During Mubarak’s era, security and national intelligence forces exhibited heavy presence on university campuses, they interfered with the employment of faculty members and censored on-campus activities. A faculty member needed a security clearance before his/her appointment at university. After ousting Mubarak, security forces were evicted of campuses and interfered less in faculty members’ employment. However, they still scrutinize university activities closely.
On a positive note, there has been a slight increase in overall education budget (from 3.8% to 4% of GDP). Higher education averaged 28% of the total education budget of which almost 70% is directed towards salaries of university faculty members and staff. The public expenditure on education is expected to rise by 23.9% in 2013-2014’s budget. However, universities still retain little control over their budgets and lack an effective supervision system.
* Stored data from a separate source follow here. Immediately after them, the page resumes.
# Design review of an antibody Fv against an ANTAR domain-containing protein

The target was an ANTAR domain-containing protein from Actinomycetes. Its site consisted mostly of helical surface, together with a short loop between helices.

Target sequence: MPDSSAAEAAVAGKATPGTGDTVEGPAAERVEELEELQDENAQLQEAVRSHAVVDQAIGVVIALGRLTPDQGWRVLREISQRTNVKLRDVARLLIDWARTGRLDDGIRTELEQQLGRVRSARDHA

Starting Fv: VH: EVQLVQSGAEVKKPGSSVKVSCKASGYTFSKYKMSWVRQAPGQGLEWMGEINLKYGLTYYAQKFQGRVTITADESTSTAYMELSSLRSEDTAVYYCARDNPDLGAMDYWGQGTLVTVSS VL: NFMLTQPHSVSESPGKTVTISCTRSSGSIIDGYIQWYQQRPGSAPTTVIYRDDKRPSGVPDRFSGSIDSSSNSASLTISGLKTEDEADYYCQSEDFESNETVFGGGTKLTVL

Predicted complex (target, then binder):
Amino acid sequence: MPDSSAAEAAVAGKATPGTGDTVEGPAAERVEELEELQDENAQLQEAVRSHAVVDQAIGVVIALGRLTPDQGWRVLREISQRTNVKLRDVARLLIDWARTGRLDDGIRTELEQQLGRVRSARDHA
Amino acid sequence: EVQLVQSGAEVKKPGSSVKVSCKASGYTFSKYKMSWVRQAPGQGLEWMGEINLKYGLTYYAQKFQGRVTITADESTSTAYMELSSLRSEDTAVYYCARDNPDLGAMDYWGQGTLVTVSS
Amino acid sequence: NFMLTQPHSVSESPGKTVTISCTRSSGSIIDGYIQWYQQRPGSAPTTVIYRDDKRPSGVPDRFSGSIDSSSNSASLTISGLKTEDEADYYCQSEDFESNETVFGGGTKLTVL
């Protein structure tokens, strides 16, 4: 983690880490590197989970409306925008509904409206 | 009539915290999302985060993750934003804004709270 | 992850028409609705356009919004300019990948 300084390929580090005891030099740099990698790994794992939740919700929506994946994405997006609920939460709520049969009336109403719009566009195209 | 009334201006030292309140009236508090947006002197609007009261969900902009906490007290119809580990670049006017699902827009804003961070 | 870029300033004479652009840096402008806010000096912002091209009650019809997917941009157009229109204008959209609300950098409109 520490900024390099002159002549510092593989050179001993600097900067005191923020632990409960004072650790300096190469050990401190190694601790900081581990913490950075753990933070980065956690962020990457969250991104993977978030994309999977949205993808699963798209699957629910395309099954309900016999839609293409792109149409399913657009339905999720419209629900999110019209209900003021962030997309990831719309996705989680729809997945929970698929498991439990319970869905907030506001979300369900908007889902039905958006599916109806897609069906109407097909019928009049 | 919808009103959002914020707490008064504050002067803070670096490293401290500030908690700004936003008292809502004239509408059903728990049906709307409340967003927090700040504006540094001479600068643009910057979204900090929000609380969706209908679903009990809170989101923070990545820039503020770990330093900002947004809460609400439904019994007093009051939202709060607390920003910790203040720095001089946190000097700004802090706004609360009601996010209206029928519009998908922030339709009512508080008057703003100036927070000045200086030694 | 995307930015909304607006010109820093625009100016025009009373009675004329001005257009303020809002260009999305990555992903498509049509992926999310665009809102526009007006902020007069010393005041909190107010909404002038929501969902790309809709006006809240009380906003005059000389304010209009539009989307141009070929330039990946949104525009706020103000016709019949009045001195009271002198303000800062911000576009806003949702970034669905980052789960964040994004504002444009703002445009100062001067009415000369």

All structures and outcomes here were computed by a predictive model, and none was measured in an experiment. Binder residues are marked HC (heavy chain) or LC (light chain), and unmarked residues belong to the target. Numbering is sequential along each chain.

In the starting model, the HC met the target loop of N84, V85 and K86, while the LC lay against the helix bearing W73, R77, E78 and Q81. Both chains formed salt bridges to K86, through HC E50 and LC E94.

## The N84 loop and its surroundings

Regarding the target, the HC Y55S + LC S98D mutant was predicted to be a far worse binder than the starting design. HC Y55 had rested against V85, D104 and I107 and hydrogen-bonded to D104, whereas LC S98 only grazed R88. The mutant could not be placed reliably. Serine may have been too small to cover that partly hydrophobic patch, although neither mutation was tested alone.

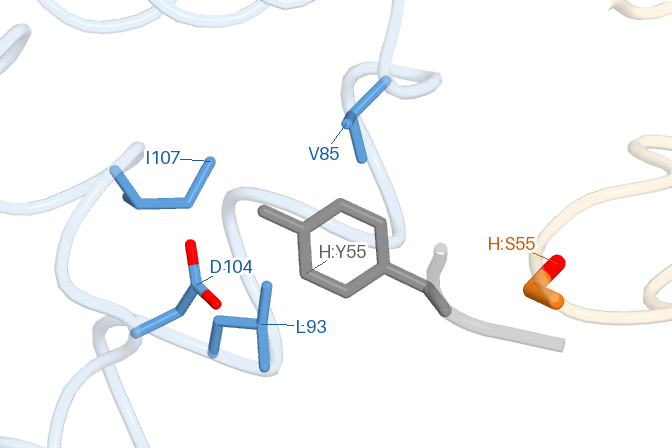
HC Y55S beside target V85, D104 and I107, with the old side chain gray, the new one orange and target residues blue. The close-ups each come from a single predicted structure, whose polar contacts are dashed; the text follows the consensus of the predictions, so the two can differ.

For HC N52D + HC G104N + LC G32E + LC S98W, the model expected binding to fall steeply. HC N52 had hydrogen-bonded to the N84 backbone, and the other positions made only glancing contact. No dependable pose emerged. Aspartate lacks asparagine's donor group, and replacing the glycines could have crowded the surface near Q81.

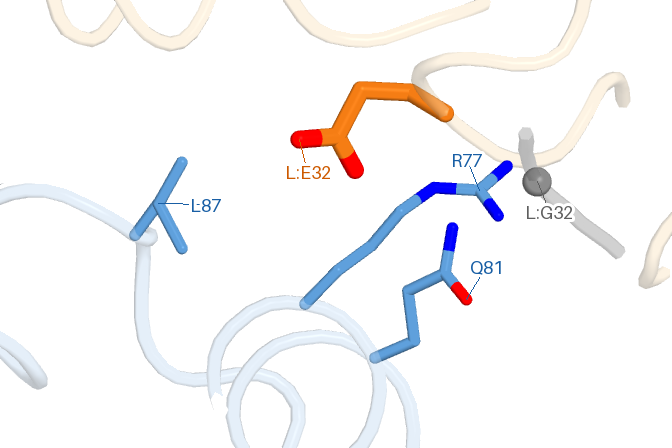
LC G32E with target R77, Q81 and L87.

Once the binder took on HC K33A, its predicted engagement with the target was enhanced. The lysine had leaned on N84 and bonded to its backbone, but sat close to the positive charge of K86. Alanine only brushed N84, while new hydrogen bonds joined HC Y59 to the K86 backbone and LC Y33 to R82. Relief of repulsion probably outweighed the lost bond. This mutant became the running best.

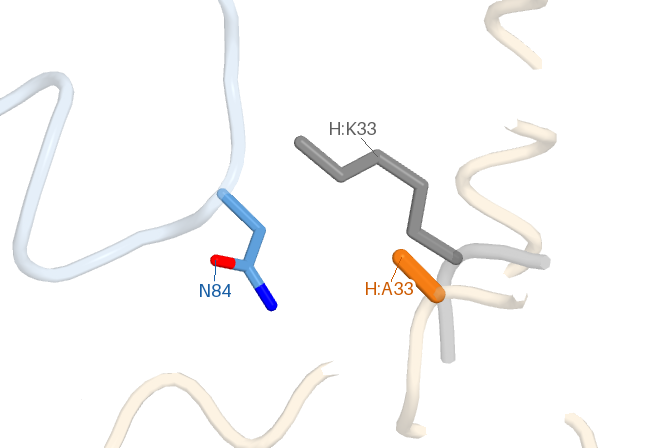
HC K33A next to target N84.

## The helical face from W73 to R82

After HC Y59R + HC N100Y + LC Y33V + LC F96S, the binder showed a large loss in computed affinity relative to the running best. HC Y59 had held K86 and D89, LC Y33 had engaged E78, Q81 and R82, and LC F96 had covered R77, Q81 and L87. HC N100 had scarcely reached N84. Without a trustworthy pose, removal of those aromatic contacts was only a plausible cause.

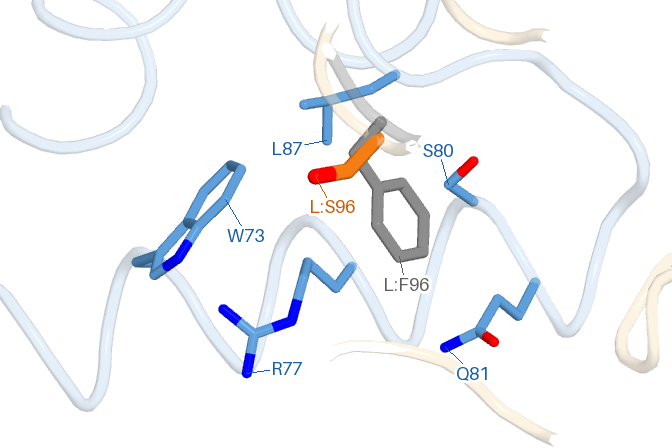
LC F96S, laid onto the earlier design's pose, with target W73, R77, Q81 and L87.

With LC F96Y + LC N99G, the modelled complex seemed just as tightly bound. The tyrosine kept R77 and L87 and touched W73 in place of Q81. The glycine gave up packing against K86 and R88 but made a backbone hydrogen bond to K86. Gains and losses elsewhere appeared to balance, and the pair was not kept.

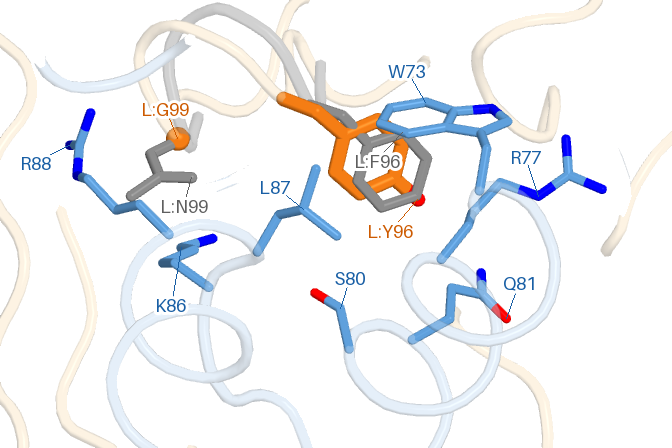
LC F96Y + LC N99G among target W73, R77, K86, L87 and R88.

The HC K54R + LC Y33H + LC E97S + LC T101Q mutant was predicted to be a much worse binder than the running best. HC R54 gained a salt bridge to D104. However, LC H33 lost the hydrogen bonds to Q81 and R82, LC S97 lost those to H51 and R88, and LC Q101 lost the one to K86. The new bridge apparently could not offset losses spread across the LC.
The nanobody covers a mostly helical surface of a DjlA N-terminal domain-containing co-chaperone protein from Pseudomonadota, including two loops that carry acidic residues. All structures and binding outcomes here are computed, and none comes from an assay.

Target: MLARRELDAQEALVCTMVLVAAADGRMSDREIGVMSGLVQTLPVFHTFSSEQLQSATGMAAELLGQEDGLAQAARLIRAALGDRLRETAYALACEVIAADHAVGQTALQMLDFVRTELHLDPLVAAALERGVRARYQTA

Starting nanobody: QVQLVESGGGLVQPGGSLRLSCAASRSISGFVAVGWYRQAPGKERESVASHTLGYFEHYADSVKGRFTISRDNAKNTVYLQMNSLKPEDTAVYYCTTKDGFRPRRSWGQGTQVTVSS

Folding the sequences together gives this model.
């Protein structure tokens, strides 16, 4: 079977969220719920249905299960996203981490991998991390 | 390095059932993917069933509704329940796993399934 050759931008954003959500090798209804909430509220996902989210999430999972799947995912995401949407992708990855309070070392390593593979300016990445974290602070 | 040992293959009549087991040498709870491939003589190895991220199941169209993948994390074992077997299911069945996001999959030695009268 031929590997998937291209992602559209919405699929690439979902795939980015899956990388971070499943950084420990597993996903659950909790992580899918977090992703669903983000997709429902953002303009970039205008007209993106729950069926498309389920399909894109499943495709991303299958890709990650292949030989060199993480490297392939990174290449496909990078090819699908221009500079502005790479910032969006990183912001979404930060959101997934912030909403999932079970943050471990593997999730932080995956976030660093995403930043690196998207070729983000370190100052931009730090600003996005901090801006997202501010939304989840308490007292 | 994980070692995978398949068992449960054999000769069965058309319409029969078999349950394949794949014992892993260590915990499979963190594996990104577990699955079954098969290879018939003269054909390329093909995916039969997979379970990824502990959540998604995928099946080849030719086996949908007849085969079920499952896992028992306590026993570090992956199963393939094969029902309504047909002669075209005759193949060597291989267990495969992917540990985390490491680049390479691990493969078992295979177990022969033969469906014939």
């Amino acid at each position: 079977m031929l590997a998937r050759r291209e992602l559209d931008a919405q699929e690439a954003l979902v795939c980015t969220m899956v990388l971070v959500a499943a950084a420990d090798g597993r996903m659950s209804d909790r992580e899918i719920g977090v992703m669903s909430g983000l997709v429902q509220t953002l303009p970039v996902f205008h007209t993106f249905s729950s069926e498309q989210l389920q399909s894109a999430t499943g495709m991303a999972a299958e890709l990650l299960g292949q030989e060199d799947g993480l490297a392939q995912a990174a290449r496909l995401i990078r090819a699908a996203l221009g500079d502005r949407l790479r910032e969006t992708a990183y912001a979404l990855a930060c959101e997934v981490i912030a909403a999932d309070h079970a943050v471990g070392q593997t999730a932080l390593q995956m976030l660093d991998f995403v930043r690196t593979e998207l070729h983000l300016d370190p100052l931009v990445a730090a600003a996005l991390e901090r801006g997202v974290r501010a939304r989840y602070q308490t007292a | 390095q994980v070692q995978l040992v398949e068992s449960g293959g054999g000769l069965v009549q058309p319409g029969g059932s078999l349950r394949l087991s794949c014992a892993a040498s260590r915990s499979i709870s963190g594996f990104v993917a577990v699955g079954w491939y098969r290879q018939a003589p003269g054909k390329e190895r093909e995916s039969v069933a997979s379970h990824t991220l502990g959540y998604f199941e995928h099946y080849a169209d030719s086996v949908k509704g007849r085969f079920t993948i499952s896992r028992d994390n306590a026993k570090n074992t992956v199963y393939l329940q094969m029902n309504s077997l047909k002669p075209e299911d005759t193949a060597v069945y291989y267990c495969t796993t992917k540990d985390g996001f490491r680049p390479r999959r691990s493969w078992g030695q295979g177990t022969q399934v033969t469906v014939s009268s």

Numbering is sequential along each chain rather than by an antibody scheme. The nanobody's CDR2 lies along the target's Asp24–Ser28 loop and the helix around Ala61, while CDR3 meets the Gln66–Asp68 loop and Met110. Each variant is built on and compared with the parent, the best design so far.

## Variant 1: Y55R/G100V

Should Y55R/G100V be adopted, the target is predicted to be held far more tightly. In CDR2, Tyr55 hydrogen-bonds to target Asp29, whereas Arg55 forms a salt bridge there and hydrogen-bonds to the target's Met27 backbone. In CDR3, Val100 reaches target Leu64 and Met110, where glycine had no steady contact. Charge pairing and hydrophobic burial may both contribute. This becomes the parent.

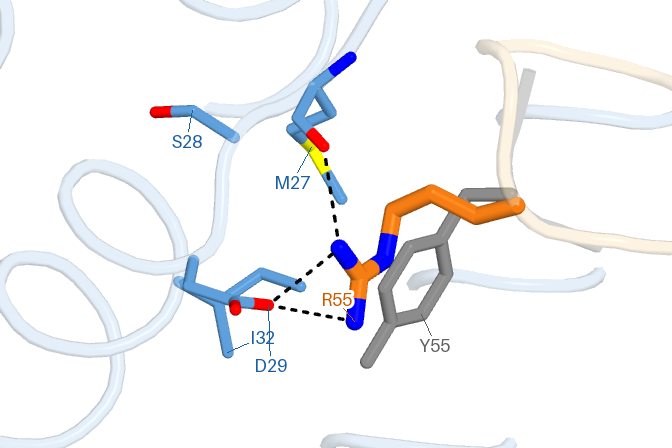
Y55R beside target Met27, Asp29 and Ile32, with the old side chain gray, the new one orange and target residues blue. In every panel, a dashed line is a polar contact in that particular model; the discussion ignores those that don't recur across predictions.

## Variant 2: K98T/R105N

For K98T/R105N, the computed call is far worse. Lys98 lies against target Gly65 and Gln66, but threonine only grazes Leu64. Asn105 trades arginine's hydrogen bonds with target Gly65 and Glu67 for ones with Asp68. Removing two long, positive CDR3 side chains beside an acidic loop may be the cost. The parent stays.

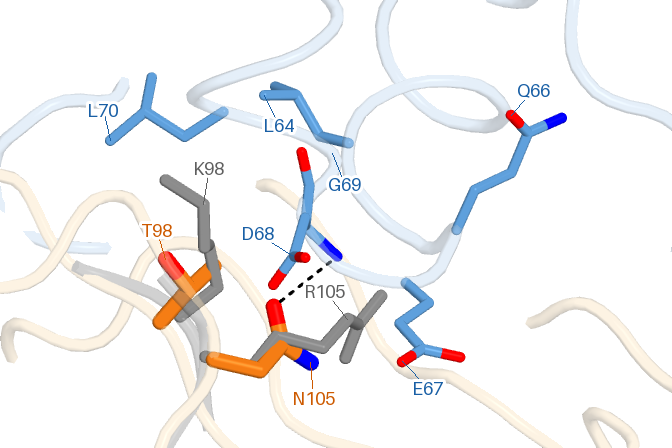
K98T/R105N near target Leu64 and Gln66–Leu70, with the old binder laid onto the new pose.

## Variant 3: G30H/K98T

When Mohamed Morsi was elected as the President post revolution, he promised to increase faculty members’ wages via a 3 stages process of which the first step has been implemented. But there are mounting doubts as to his ability to proceed with the 2 remaining steps due to the economic crisis threatening Egypt. Moreover, the presidential promise does not include university staff whose wages are very low.
Only 0.5% of Egypt’s GDP is geared towards scientific research and development in 2012. Most of the monies are used to pay salaries of overstaffed national research institutes, which have no defined research agenda and little money is given to fund research at public universities. Since 2011, according to a government report, many Egyptian scientists left the country to seek better opportunities oversees. To complicate matters more, the Ministry of Scientific Research restored 82% of its 2012- 2013 budget to the government without spending it, according to documents presented by the National Investment Bank of Egypt, Al Ahram newspaper reported. As a result, commentators expect the budget for scientific research to be downscaled excessively next year.
Since Mubarak left power, both the military generals, who briefly ruled the country during the transition phase, and later Muslim Brotherhood, represented by President Mohamed Morsi, have neglected urgently needed Higher Education reforms and directed their attention towards acquiring more power and political control. With the expectation of further political unrest and mass protests, it seems such reforms are not expected soon.
El-Awady N. (2013). Higher education still suffering after the revolution, University World News Issue No:275.
Yehia M. (2013). Egypt science budget to be slashed, Nature Middle East
Lindsey U. (2012). Freedom and Reform at Egypt’s Universities, Carnegie Endowment For International Peace.